Where does the word "model" show up in the records? Copy every line that holds it.

____ THE RECORDS

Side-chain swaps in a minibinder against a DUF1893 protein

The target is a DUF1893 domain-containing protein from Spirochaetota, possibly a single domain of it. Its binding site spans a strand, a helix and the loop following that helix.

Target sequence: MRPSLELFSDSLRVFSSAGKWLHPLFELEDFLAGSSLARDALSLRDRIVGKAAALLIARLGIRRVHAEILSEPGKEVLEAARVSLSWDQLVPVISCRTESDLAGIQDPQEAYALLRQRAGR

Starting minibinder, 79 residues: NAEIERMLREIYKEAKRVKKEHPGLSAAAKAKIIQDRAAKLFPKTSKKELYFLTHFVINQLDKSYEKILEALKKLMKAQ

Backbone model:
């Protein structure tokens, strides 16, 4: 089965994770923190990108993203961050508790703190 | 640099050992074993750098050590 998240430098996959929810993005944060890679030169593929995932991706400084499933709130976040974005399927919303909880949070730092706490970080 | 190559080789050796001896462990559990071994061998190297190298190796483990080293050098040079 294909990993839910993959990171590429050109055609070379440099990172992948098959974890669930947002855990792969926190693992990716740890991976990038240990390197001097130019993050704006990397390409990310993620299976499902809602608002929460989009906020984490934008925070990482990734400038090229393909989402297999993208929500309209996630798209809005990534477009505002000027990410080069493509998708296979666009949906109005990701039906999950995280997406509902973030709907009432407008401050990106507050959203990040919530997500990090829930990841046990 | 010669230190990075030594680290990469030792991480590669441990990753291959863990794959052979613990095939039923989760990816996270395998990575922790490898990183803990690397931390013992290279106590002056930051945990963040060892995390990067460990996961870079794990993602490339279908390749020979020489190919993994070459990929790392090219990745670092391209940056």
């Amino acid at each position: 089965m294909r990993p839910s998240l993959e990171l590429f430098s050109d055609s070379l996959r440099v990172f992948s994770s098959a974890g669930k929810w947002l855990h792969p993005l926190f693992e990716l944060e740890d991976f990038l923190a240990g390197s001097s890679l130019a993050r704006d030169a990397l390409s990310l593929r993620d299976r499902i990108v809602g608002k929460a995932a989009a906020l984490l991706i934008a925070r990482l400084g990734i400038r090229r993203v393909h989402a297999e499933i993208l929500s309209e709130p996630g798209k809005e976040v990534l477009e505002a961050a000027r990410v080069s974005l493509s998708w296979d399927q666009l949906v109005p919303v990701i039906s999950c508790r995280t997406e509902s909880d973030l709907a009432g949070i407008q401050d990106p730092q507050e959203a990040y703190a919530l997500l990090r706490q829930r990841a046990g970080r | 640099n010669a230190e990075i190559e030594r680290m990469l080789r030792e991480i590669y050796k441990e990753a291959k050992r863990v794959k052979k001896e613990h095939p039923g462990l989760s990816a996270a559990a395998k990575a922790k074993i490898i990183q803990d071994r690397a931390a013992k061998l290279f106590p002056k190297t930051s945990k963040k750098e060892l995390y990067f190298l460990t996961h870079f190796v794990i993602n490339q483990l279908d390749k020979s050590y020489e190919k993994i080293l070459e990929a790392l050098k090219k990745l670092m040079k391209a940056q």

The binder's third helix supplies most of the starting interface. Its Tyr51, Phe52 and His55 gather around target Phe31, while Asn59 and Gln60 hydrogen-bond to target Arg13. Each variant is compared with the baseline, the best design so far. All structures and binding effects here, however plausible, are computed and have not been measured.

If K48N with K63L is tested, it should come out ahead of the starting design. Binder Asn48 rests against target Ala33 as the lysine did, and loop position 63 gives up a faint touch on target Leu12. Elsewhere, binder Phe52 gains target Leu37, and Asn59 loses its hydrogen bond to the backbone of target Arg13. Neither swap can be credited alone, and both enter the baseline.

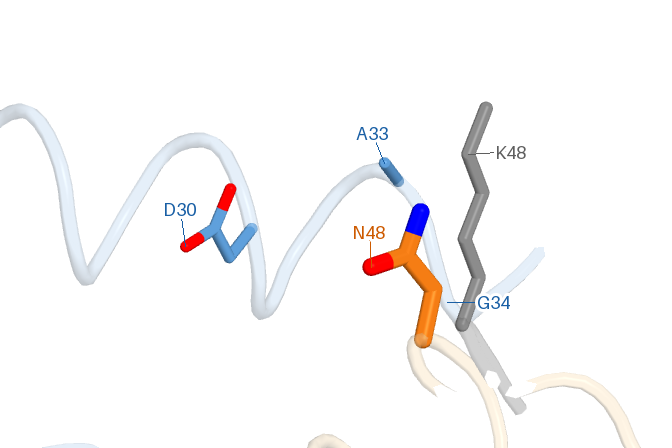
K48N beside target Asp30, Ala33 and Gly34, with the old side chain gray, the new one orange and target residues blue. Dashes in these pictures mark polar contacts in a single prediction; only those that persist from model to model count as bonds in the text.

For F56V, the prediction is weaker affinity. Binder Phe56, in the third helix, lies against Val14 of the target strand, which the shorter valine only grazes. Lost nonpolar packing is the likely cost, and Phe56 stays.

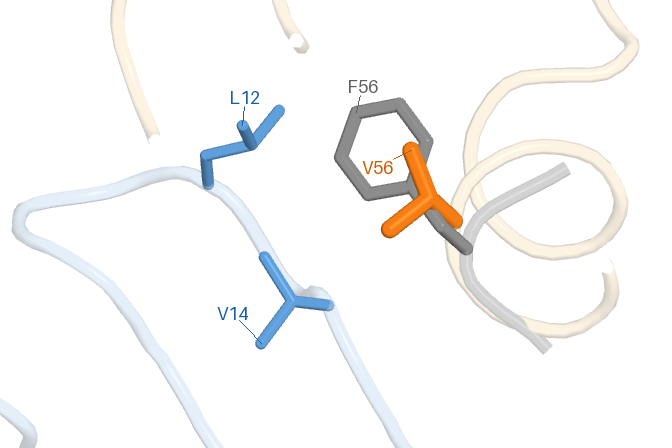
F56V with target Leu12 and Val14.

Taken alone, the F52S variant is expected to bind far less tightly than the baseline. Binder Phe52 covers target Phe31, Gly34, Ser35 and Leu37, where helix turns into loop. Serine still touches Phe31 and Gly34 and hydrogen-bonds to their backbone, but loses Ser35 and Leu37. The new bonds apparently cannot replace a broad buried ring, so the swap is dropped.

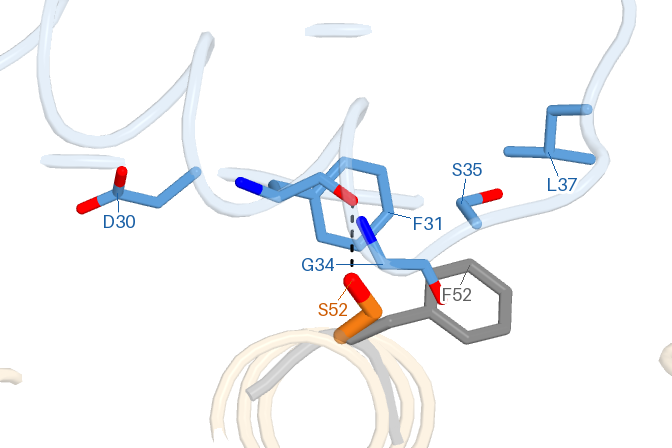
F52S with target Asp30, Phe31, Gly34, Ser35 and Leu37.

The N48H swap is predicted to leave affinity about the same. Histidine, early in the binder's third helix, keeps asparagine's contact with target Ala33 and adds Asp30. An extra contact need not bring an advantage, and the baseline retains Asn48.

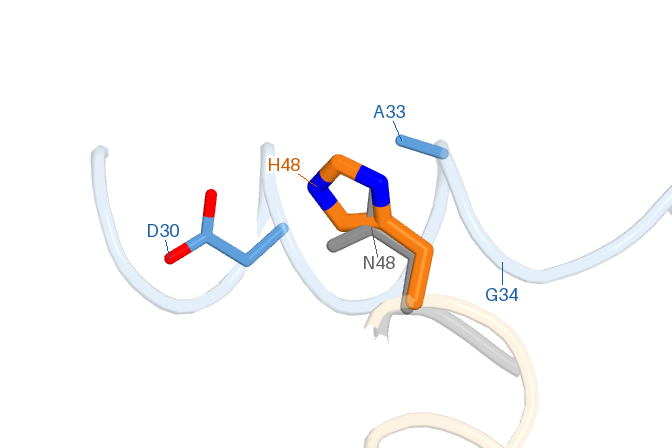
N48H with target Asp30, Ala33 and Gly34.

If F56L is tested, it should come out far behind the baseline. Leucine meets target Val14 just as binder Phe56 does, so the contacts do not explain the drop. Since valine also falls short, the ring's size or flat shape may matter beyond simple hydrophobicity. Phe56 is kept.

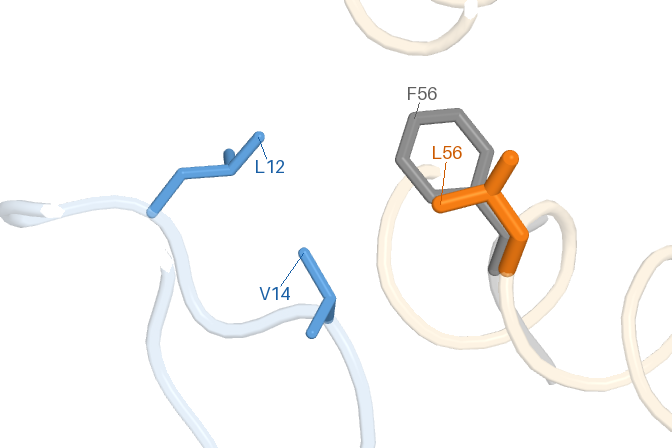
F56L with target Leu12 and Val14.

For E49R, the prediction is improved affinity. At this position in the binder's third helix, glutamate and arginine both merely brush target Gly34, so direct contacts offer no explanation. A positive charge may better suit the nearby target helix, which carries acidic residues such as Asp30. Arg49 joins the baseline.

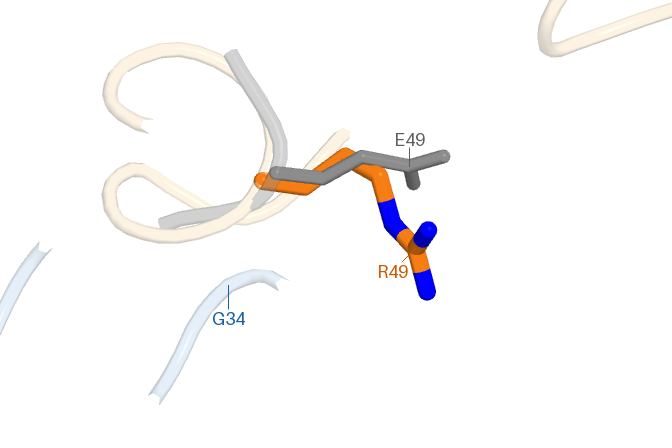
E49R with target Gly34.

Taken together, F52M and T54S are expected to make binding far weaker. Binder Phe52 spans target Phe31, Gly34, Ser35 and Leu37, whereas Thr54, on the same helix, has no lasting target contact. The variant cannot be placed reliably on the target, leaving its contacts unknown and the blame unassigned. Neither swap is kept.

________

§ **OUTPUT OF THE TASK**:
Backbone model:
K48N beside target Asp30, Ala33 and Gly34, with the old side chain gray, the new one orange and target residues blue. Dashes in these pictures mark polar contacts in a single prediction; only those that persist from model to model count as bonds in the text.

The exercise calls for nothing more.